現在陸過單是一門步法技巧,就讓他承受了無窮的壓力,拋出底牌捍衛榮譽。
“寒槍動八方!”漫天的槍影仿佛從四面八方襲來,把陸過的所有進退方向都鎖定了,這一門戰技,配合冰系的法術,更加發揮出可怕的威力,每一槍好像都可以洞穿對手,一瞬間仿佛就能把陸過刺成千瘡百孔。
“好槍法!小峰這一招,已經有幾分槍意了,前面槍頭吐息一尺,銳不可擋,任何法盾在他面前都只是白紙一張,一捅即破,看這小子如何應對吧。”周昌義雙目精光一閃,忍不住讚道。
其他人也紛紛點頭,面露喜色。
但馬上,他們的神色就凝滯了,只見陸過,有如槍尖上飛舞的迷蝶,不管槍指向哪裡,它也只是纏粘在槍尖上,隨之而動,槍尖永遠刺不到它。
“好身法!”鳳丹丹秀眉一場,脫口讚道。
“有兩把刷子。”周昌義吐一口氣,不得不承認,就算他面對這一招槍訣,也必須以硬碰硬接下,而這個小子,竟然是視若無睹,輕描淡寫的就隨槍而動,讓槍訣悉數落空,這種眼力與身法的配合,若不是比對手高出一個層次以上,絕對不敢施展的。

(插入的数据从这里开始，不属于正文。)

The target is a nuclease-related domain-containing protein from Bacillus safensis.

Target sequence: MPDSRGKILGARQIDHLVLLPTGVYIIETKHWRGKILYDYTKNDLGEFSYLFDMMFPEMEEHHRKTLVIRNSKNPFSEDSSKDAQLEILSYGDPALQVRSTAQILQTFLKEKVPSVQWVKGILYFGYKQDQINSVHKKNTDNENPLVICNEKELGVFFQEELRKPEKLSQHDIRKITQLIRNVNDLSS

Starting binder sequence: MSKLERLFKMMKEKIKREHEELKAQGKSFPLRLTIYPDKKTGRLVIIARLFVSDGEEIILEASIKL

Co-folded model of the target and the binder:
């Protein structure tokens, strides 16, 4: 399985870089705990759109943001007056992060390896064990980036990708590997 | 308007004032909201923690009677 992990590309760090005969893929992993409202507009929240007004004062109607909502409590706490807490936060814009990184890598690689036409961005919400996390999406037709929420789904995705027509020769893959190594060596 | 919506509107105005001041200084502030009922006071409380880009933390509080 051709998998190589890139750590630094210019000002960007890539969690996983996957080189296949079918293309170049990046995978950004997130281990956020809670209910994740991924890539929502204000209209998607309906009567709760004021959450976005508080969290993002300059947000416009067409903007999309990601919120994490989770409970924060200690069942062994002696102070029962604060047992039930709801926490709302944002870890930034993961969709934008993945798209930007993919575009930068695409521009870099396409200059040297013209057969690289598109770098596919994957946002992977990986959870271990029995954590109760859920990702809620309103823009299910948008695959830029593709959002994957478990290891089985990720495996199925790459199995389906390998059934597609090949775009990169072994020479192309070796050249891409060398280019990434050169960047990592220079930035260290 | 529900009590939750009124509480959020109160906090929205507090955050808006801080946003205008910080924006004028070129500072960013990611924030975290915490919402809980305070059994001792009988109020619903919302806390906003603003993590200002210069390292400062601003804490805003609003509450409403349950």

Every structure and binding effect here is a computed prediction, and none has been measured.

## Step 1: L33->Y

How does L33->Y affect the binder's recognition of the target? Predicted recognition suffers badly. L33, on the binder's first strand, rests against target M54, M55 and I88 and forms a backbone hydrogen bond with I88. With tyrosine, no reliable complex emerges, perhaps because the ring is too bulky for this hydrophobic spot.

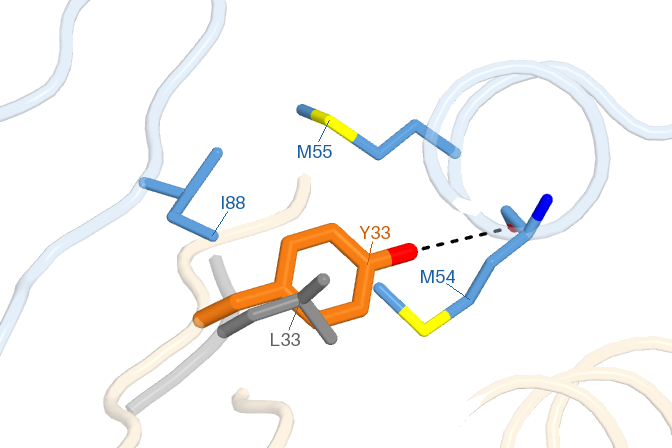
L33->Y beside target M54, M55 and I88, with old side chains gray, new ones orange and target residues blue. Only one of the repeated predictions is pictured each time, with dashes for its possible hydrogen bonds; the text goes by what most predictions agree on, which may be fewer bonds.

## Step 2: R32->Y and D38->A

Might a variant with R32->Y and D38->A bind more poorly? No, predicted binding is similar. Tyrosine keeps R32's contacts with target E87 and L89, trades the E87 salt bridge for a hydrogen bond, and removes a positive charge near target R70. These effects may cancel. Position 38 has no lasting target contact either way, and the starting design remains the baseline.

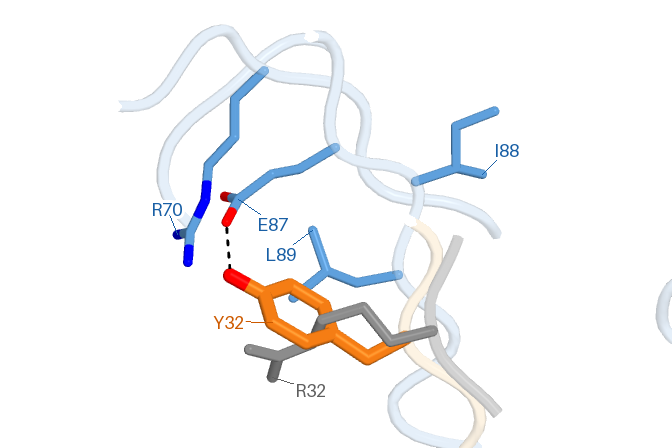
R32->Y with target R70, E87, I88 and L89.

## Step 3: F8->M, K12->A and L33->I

“寒槍震雲霄!”下一招梁峰改變打法,一槍緩緩刺出,但是槍尖仿佛無影無跡,竟是在高速的震動,讓人捕捉不到軌跡,威力反而是更加驚人。
據說此槍訣練得極至,能一槍把一塊巨石震成粉末,把一座高山震出一個大洞,把一團雲震散無蹤,把一隻妖獸震得內髒破碎而外表完好。
“這一招不錯!”冷言笑難得的讚了一聲。
梁峰不愧是成名的弟子,這一式槍法,已經對得起他現在的名聲,對面的陸過,這次也不敢輕視,沒有選擇硬接,而是閃電般退後。
空氣中傳來一聲爆鳴,好像刺破一個大氣球般。
一招退敵,梁峰瞬間氣勢大增,毫不猶豫的再次使出相同一招,目標直指陸過。
一退,再退,陸過神色平靜,雙手依然垂下,不執一物。
梁峰氣勢如虹, 第三槍同樣刺出,越來越快,勢不可擋。
“同一招式,不要連使三次。結束了。”冷言笑忽然歎了一聲。
眾人愕然,正要發問,卻見場中形勢陡然一變,一直閃退的陸過,這次竟然不閃不避,反而迎著槍尖撲去,一瞬間,大家仿佛看到他被一槍刺了個通透,心中都忍不住倒吸一口冷氣,正感覺疑問,場上兩人身影忽然凝滯不動了。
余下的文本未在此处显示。